巨樹たち

福島県会津若松市「高瀬の大木」

自重崩壊は巨大ケヤキの宿命か

 巨樹を追い、喜多方市(「温泉神社の大杉」)から会津若松市へと流れてきました。
 16時半過ぎて日が傾き、雨まで降ってきてしまいましたが、会津に身を置きながら素通りするわけにいかない……だってその名もずばり「高瀬の大木」

 この朴訥なネーミングがすべて。
 「高瀬にある、とにかくでかい樹」の意(それはそうだ)。

 慶長5年(1600年)、上杉景勝が着工させたという「神指城(こうざしじょう)」城跡がその所在地。
 ここは会津盆地の中心部にあたるそうで、立地を生かした巨大な城となり、全域で50万平米もあったとか。
 しかし、世の流れのせいか、ついに未完成で終わったのだそうです。
 「大木」は、その東北の土塁上にあり、近づけば一目瞭然です。

 もちろん、その巨大さゆえ。
 ぶっきらぼうすぎる名称には樹種すら含まれていませんが、一目見れば、とんでもなく巨大なケヤキであることがわかります。

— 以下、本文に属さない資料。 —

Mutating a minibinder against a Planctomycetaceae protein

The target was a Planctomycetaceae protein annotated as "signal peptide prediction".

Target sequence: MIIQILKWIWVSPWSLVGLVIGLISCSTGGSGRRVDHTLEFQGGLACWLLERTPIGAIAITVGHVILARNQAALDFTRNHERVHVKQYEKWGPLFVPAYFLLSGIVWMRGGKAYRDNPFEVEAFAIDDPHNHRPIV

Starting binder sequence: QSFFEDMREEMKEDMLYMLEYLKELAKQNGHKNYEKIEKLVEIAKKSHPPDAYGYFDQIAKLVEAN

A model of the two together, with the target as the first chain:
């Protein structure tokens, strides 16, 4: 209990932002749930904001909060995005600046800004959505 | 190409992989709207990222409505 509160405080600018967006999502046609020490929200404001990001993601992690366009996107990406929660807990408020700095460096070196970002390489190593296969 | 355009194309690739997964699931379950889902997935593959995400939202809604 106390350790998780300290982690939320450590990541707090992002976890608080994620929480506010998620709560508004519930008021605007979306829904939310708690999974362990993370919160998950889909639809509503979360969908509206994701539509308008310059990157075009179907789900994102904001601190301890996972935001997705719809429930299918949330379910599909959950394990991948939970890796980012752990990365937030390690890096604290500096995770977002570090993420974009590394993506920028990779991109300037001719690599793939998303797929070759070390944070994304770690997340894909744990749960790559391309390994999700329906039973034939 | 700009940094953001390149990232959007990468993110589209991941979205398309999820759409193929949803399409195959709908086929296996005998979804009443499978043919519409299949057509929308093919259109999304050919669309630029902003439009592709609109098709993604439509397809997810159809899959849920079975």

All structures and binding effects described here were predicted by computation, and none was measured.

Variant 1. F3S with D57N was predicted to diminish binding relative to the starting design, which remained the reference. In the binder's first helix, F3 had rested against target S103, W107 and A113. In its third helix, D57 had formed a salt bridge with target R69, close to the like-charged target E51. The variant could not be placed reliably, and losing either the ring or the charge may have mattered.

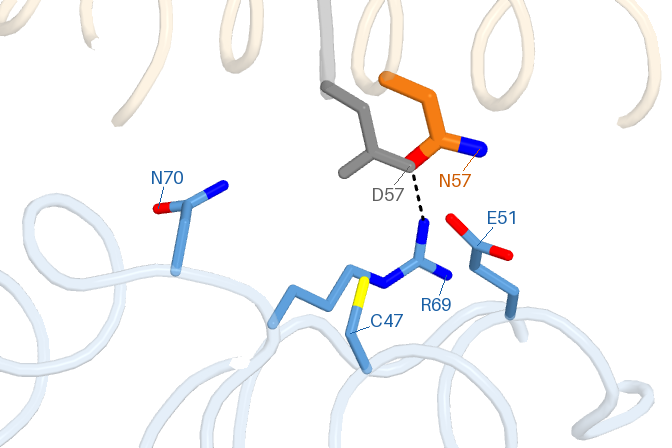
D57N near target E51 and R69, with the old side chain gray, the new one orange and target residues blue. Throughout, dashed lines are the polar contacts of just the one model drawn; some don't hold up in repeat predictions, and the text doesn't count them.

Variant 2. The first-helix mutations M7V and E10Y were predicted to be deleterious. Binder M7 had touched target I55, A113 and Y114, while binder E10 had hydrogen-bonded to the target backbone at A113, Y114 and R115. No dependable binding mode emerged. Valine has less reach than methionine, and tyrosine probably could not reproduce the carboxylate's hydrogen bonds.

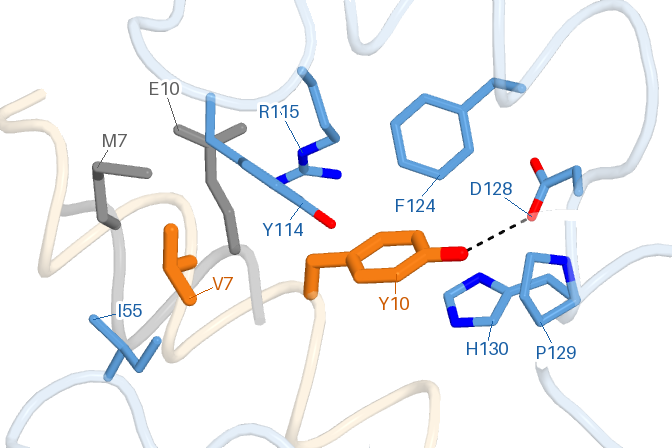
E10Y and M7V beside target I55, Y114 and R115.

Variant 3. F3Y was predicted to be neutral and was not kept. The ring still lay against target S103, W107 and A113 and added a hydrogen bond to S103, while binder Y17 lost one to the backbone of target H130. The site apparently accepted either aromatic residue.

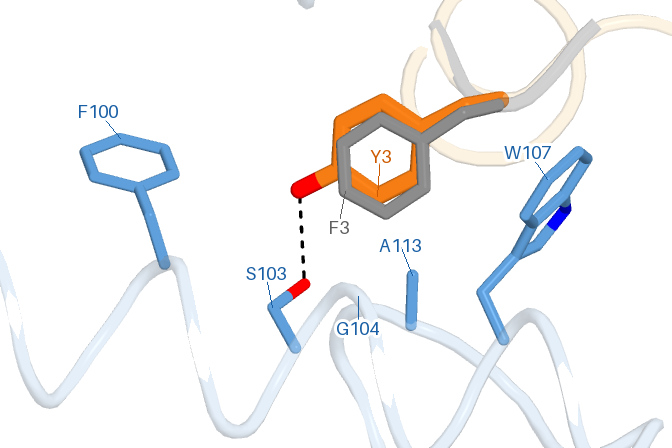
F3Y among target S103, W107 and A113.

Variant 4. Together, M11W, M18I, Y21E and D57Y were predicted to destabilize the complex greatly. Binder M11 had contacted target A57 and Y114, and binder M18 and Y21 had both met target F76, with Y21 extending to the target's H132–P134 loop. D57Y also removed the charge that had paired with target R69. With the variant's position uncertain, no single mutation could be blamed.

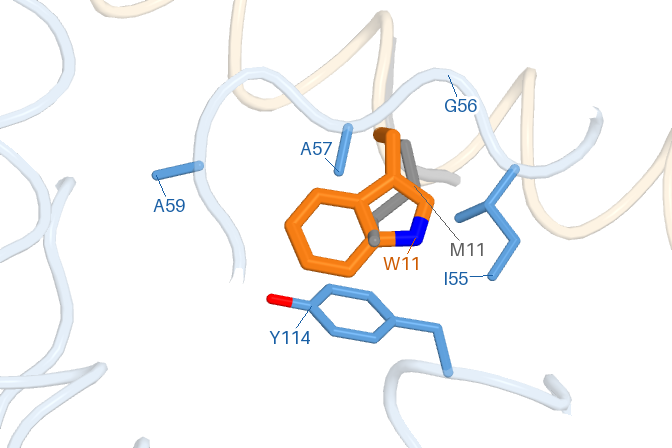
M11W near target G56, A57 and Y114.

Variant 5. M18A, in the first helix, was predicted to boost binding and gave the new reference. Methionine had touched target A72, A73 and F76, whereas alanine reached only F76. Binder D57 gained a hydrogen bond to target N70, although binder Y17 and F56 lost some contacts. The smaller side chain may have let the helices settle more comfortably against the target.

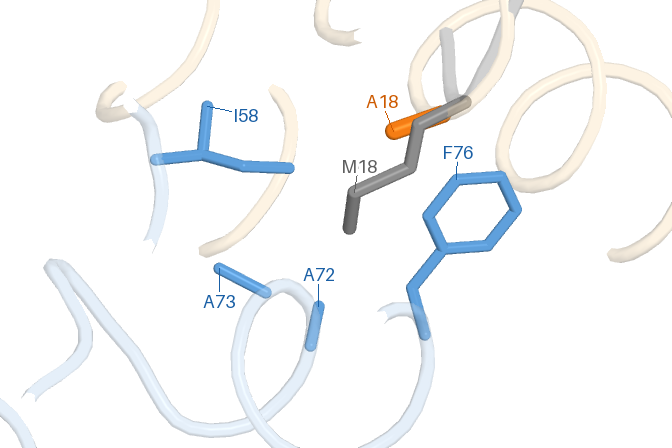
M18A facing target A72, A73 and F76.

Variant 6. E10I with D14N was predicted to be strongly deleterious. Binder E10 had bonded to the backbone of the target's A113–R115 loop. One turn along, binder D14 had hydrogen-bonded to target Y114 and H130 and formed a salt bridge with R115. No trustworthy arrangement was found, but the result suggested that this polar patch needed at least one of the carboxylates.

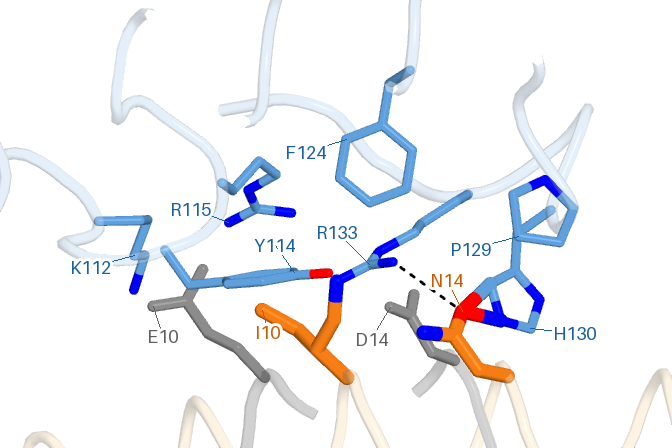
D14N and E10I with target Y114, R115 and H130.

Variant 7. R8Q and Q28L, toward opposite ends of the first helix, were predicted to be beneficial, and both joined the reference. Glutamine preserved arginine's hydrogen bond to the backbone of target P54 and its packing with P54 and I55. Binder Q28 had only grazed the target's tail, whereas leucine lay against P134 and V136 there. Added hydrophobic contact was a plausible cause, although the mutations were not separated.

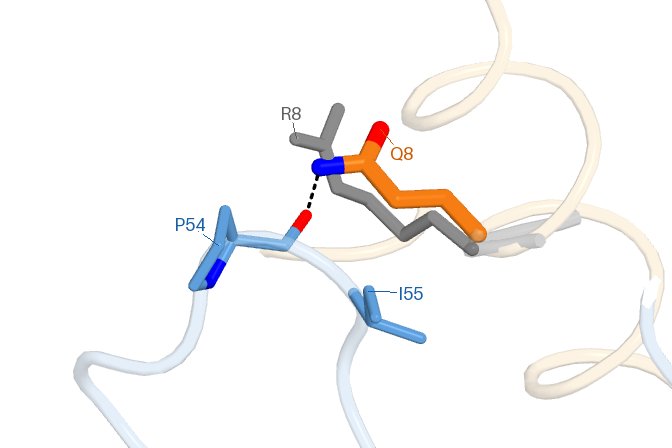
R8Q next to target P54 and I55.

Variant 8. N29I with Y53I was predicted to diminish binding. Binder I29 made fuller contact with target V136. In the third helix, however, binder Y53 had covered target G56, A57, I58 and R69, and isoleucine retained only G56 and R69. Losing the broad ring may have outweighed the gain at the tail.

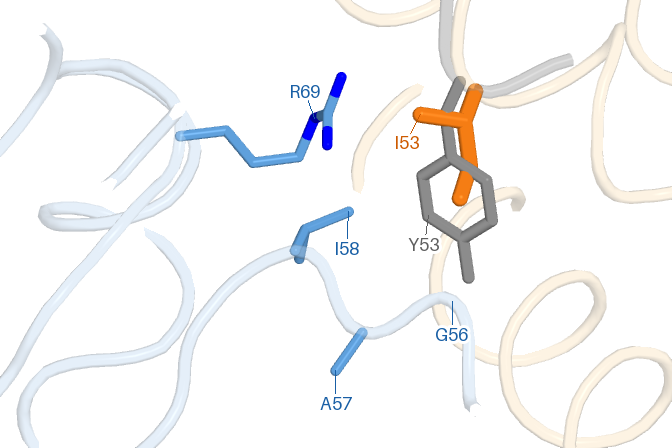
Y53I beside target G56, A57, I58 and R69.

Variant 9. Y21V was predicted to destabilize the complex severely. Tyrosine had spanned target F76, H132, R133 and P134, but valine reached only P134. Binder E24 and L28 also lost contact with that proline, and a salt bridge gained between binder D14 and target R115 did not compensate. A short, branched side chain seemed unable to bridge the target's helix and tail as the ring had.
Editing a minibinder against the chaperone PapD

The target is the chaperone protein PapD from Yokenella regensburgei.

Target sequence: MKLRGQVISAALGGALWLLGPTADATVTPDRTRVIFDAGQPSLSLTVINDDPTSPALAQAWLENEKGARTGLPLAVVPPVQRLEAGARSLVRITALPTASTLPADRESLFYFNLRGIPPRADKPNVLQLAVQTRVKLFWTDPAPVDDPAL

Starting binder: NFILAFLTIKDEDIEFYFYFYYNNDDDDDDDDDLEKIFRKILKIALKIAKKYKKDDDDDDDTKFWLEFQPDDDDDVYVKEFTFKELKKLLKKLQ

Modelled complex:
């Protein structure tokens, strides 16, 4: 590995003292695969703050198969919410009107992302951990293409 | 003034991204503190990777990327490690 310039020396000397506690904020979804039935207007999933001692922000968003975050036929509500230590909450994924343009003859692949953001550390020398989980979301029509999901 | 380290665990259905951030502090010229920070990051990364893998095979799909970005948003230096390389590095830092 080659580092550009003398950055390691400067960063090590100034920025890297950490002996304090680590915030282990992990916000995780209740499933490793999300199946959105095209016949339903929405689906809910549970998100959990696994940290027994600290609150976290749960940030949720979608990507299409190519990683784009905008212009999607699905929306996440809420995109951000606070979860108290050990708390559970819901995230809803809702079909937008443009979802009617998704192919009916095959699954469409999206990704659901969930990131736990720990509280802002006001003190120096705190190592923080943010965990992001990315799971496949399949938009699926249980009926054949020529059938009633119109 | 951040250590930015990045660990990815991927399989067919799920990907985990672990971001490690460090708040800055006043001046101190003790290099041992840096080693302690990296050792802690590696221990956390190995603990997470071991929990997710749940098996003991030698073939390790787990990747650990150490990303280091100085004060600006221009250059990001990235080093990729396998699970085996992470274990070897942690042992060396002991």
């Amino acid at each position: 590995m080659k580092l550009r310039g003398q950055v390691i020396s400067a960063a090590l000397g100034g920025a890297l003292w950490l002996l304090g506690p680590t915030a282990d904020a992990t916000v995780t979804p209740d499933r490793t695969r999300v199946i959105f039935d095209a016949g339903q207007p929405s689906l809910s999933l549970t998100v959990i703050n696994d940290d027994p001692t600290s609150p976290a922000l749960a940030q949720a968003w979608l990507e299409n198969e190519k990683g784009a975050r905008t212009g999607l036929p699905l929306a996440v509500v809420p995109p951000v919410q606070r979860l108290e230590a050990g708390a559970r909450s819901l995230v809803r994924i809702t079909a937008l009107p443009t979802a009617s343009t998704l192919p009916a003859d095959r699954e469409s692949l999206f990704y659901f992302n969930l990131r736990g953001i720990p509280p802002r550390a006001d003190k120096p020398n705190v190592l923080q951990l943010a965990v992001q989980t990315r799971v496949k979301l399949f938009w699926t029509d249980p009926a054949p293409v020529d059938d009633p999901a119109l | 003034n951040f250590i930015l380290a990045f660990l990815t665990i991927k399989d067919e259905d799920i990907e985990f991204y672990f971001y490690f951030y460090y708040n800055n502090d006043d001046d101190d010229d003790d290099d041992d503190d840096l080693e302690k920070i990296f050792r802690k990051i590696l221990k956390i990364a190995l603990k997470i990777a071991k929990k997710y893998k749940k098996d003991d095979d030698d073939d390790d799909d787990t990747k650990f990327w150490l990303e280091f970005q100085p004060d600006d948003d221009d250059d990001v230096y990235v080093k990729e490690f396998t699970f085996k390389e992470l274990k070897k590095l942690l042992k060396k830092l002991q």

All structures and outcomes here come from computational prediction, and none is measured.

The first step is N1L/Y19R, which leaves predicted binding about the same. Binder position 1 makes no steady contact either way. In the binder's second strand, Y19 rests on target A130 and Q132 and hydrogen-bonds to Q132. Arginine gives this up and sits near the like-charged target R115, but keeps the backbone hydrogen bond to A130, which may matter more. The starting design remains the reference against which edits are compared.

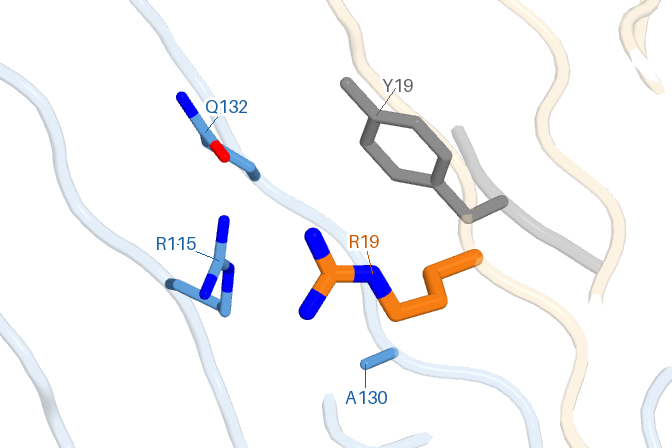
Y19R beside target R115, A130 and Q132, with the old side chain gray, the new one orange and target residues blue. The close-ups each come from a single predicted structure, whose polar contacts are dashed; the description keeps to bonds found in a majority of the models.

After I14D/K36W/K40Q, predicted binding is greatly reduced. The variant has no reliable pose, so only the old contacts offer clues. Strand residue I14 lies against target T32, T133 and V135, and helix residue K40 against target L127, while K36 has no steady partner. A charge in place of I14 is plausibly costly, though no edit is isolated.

 幹周囲のサイズ感もさることながら、樹種がケヤキであることで、発せられるその物体感・質量感がハンパではありません。
 岩塊か、要塞か……とてもこれがひとつの生命体だとは思えないような巨大な存在感を感じます。
 灰色の樹皮に覆われた幹はとてつもなく硬そうで、この根本部の安定感といったら、北のミサイルくらいなら平気でくい止めてくれそう。

 しかし、じわじわとこの大巨樹を苦しめるものが。
 木道を回り込んでいくと、その現状が明らかになります。

 その脅威の正体は、自重。
 街路並木のケヤキの主幹くらいはある(いや、もっと太い)大枝が三股に分岐していますが、そのうち一本が横に倒れすぎ、幹が裂けつつあるのが見て取れます。
 バキッ! といってしまえば幹が半分無くなってしまいそうだ。

 書籍で90年代の写真を見ると、もっとまっすぐ立っていたようですが……これはかなりまずい。
 直接の原因は台風でしょうか。
 この大きな根幹で全体のバランス崩壊と倒壊には耐えるにせよ、裂け目から確実に傷んでくる。
 菌類から守るための防腐処置で黒く染められているのが見てとれます。
 こうした手当を見ると、古くから親しまれている人里の樹は幸いと言うしかありません。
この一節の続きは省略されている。